**What this task involves**
Take the line containing "Model: Steep predicted" and every line after it to the end of the material below; reproduce them exactly, without pictures.

**Record excerpts**

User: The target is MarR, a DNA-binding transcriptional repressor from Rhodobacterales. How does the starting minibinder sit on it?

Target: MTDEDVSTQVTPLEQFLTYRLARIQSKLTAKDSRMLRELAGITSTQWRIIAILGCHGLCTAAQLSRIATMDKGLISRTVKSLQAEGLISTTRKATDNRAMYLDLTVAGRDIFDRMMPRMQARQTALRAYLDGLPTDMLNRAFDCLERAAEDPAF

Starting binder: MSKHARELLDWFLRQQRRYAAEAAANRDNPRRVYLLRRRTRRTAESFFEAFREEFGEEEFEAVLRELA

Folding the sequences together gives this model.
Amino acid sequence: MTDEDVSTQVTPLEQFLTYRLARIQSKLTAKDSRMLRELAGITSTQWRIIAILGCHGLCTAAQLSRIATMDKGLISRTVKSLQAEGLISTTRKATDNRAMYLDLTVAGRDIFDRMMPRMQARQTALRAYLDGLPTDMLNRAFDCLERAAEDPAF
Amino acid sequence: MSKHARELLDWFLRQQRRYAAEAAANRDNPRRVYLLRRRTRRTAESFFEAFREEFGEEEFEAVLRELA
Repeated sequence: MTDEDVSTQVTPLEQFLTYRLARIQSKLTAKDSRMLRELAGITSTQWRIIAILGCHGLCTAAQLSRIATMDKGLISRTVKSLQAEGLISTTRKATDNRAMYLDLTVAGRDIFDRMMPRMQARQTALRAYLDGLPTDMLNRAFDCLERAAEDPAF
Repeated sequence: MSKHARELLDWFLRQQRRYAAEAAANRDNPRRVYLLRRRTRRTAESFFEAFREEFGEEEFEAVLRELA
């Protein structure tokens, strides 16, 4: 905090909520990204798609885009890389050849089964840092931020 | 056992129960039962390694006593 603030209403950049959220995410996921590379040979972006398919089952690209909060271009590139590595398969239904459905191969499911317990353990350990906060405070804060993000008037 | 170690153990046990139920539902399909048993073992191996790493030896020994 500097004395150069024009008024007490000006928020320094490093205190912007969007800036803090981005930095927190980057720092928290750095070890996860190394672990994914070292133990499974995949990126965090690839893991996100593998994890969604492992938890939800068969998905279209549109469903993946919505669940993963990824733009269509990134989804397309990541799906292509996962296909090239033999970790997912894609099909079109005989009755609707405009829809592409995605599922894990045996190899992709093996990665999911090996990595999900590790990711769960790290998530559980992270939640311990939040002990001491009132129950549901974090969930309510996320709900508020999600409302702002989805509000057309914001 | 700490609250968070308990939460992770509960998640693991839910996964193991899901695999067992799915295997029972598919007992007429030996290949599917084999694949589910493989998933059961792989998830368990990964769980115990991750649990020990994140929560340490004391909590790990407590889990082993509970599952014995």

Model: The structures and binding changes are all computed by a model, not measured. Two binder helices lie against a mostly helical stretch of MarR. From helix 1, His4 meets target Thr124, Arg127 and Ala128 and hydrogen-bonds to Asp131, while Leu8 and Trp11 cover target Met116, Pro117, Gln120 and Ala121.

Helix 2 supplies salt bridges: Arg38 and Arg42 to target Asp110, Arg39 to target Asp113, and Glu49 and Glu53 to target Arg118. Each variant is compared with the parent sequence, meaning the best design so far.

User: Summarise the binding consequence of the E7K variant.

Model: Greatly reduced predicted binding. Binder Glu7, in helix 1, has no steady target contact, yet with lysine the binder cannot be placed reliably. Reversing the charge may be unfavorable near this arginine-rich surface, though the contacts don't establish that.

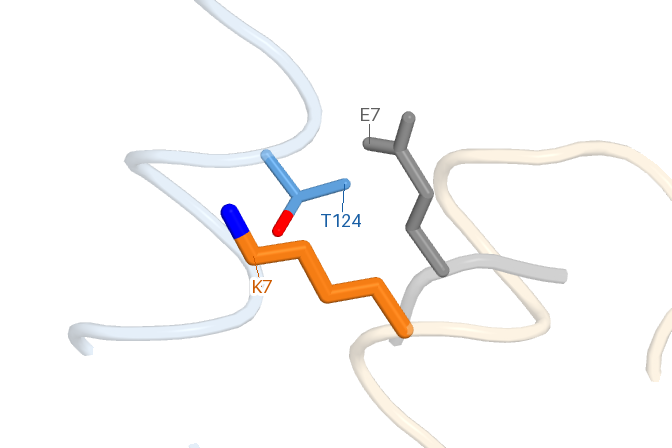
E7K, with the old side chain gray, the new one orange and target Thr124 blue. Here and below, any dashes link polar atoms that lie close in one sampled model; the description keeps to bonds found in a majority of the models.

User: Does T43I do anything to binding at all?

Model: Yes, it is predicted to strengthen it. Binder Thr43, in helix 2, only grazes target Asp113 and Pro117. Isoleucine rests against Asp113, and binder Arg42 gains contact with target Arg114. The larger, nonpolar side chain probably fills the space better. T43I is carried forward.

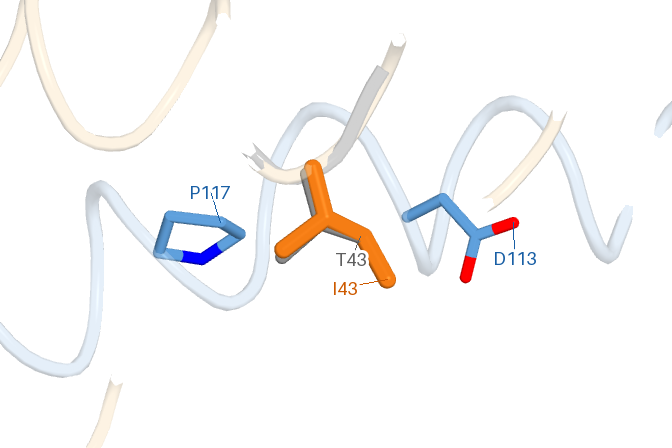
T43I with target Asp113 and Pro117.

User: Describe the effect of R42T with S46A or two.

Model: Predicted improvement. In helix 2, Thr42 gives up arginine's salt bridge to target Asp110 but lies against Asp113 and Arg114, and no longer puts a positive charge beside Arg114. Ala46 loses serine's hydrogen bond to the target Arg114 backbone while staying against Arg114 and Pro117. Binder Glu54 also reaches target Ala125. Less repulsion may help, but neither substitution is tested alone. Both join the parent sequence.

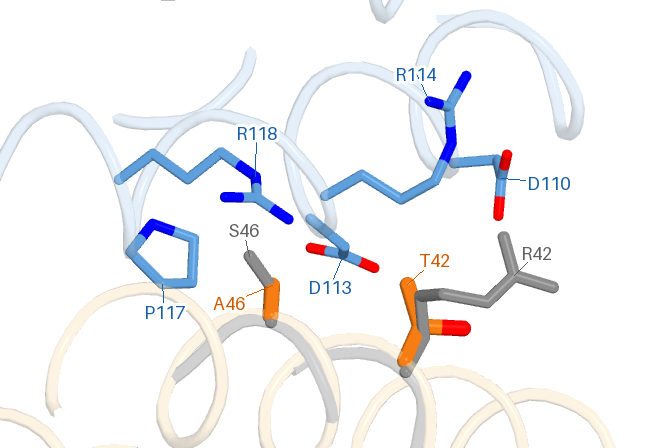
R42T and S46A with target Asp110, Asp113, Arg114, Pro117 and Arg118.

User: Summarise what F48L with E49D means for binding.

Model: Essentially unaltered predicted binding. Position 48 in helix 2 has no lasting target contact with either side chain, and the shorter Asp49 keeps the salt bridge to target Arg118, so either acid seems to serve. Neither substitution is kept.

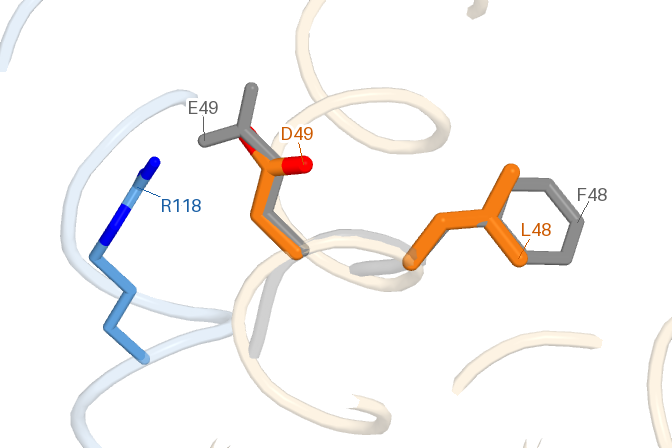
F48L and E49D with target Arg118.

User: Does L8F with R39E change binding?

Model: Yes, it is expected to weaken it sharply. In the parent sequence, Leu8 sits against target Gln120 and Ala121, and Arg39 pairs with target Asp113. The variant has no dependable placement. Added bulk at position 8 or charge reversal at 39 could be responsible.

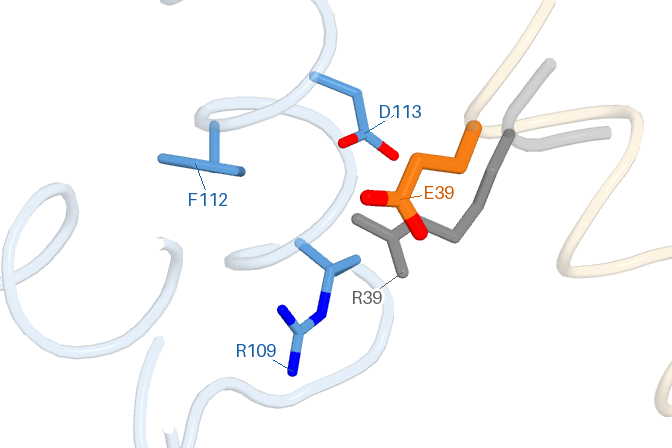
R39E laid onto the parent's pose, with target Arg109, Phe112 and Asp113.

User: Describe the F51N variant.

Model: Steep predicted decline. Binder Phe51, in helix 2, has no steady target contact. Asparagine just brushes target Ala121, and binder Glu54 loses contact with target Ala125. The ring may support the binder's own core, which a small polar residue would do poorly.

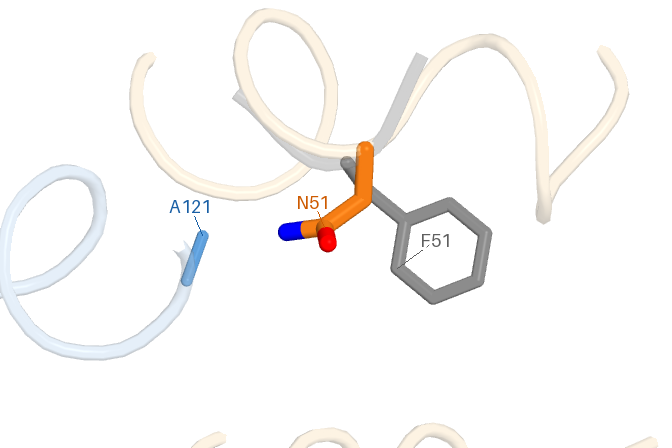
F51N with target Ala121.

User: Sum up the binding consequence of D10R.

**Finished exercise**
Model: Steep predicted decline. Binder Phe51, in helix 2, has no steady target contact. Asparagine just brushes target Ala121, and binder Glu54 loses contact with target Ala125. The ring may support the binder's own core, which a small polar residue would do poorly.

F51N with target Ala121.

User: Sum up the binding consequence of D10R.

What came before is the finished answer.